(TASK REQUIREMENTS) Which lines in the material below contain the word "cannot"? Copy each of them.

(DATA FOR ANALYSIS)
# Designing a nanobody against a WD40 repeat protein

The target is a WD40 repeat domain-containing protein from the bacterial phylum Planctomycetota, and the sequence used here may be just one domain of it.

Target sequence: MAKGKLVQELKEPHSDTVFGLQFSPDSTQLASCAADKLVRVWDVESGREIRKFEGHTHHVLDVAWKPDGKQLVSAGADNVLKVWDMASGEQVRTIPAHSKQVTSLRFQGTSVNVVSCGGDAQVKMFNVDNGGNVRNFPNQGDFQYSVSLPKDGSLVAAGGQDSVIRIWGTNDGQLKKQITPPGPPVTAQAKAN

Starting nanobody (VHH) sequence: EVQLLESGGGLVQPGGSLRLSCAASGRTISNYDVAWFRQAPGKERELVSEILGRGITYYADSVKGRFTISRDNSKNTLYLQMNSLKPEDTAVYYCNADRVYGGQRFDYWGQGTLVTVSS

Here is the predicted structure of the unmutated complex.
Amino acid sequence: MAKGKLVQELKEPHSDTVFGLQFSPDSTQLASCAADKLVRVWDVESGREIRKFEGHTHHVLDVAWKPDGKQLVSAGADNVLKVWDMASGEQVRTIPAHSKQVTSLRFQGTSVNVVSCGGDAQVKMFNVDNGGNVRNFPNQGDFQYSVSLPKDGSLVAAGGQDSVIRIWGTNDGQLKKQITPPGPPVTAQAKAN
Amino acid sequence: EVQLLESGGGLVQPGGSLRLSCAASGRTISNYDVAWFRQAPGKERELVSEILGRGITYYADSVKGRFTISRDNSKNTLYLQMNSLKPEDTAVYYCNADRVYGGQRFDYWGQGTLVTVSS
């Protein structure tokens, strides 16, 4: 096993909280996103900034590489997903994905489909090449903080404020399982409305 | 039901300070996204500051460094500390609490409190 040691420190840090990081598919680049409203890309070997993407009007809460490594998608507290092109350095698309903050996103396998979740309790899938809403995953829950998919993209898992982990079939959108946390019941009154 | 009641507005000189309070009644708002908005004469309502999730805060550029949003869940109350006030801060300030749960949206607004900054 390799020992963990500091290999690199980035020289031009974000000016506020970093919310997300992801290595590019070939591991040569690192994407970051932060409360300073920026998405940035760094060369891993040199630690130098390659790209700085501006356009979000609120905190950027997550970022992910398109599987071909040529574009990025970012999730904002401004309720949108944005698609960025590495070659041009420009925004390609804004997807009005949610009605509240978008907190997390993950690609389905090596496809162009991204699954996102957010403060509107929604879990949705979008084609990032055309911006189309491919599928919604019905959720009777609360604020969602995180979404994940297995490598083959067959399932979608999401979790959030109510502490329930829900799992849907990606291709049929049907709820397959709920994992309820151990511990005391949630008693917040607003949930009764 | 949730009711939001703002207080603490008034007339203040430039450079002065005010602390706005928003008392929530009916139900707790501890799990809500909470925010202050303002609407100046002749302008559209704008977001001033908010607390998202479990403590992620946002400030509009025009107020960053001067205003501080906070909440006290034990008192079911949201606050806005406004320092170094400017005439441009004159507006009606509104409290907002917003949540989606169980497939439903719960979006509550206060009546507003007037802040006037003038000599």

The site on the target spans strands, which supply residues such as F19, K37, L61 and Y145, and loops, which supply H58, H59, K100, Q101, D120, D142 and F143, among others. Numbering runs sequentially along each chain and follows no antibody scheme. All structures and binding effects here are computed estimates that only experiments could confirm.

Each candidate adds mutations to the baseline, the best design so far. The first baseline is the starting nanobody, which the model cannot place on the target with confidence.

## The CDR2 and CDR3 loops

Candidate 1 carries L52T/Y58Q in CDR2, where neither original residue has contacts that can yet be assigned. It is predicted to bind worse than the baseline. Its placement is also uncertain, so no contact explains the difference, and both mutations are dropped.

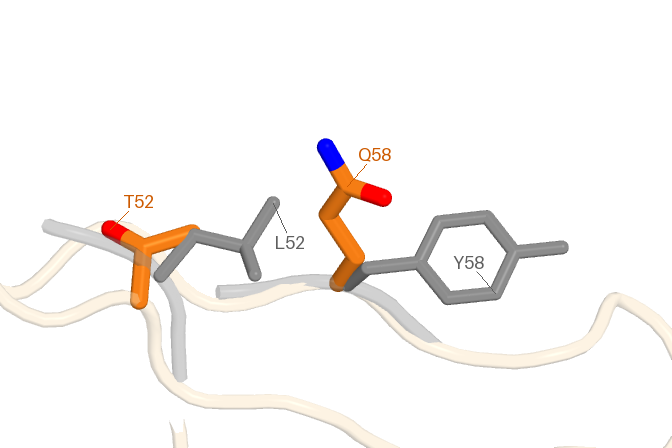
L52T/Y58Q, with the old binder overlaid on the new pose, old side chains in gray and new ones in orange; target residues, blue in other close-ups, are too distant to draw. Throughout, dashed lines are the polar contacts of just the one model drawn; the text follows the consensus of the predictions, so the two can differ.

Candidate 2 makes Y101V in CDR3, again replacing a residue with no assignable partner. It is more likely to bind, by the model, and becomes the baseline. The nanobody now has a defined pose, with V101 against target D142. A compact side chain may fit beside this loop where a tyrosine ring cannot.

(ANSWER TO THIS EXERCISE)
Each candidate adds mutations to the baseline, the best design so far. The first baseline is the starting nanobody, which the model cannot place on the target with confidence.
Candidate 2 makes Y101V in CDR3, again replacing a residue with no assignable partner. It is more likely to bind, by the model, and becomes the baseline. The nanobody now has a defined pose, with V101 against target D142. A compact side chain may fit beside this loop where a tyrosine ring cannot.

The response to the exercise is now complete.